Peanut exposure came in the form of a drug called AR101, described in the study as a “peanut-derived investigational biologic oral immunotherapy drug,” or, as Perkin puts it, “peanut flour in a capsule.” Unlike a sack of peanut flour, AR101 is carefully meted out, such that the smallest doses used in the study contained precisely 0.5 milligrams of peanut protein — the equivalent of about one six-hundredth of a large peanut.
In the clinical trial, 372 children ages 4 to 17 years began taking the lowest dose of AR101. The doses increased in peanut protein every two weeks until the kids topped out at 300 milligrams, which is about that of a single peanut.
For the next 24 weeks, participants, located in the United States, Canada and Europe, took that dose daily. When the trial ended, all of the participants were challenged with increasing doses of peanut protein under close supervision. Two-thirds of the 372 children who received the peanut protein regimen, or 250 participants, could tolerate a peanut protein dose of at least 600 milligrams, comparable to about two peanuts. In contrast, only five of the 124 children who received placebos, or 4 percent, could tolerate the same dose. (A smaller number of adults ages 18 to 55 were enrolled in the study, but didn’t show big improvements.)
That improved tolerance “can really change the lives of patients who are peanut allergic,” says study coauthor Daniel Adelman, an allergist and immunologist at Aimmune Therapeutics, a company based in Brisbane, Calif., that makes AR101 and sponsored the trial.
The goal of the therapy is to guard against the potentially dangerous effects of accidental peanut exposures, such as a child mistakenly taking a bite of a friend’s PB&J. “What we’re trying to do is free people up from the fear and anxiety associated with the potential bad things that can happen with minute quantities of peanut exposure,” Adelman says.
During the study, nearly all of the participants who received the drug had allergic reactions to it — reactions that were expected, since “you’re giving people the thing they’re allergic to,” Adelman says.

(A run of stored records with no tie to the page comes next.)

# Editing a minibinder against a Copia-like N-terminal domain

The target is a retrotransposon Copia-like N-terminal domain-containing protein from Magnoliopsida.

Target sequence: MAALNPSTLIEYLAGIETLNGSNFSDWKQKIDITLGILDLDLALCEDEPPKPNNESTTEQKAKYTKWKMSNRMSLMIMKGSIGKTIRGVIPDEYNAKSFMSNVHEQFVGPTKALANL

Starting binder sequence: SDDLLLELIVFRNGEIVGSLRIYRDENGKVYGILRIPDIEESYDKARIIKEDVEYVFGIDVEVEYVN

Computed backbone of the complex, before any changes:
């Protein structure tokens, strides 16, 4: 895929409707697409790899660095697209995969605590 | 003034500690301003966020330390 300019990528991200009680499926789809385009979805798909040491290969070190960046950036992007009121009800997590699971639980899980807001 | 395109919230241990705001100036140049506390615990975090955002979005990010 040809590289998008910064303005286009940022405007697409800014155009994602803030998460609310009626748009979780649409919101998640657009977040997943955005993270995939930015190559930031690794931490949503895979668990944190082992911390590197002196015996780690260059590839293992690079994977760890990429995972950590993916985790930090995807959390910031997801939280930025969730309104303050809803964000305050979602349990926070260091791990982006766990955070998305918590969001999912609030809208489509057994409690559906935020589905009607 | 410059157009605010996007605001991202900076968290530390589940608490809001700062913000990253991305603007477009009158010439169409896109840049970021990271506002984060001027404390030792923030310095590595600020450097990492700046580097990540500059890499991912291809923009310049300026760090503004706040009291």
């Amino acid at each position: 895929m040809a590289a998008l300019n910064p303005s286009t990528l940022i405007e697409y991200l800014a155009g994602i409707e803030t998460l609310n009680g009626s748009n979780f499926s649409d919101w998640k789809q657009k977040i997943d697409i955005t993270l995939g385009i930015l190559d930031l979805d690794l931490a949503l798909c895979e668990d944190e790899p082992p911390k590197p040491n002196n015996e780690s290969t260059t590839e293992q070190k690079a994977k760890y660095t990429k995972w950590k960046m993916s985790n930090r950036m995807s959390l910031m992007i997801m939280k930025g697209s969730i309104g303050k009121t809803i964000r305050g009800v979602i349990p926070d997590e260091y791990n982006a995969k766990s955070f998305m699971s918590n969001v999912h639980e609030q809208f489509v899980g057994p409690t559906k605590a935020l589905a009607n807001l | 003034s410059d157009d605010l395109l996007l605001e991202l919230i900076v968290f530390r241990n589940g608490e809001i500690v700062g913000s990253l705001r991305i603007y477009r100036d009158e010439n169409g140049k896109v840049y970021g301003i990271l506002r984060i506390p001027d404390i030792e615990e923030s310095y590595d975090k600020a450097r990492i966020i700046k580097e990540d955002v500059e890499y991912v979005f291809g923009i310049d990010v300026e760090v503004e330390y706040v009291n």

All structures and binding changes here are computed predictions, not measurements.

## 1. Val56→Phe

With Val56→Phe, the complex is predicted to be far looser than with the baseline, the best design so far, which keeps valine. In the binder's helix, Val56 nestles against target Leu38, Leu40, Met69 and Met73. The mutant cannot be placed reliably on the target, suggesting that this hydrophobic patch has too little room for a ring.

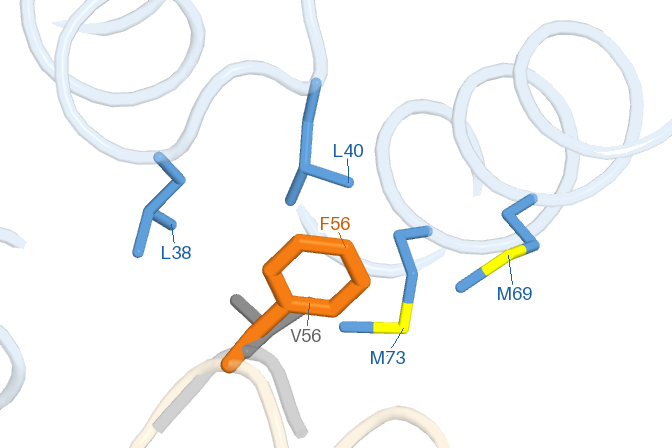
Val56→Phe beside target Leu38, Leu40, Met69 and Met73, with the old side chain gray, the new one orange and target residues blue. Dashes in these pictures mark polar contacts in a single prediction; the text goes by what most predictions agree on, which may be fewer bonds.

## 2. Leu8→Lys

Most of those reactions weren’t severe, such as a rash or slight abdominal pain.
Although the drug is made of peanut protein, parents, or even doctors, shouldn’t attempt a similar treatment by measuring peanut protein themselves, experts say. Without exact measurements, peanut exposure could be dangerous. “This is treating peanut like a medicine, not a food,” says pediatric allergist Scott Sicherer of the Icahn School of Medicine at Mount Sinai in New York City. “Don’t try this at home.”
Sicherer also cautions that, while the regimen is promising, it is not a cure. It’s not yet clear how long people would need consistent peanut protein exposure to maintain their tolerance, but regular use is probably needed. “It has to be a routine,” he says.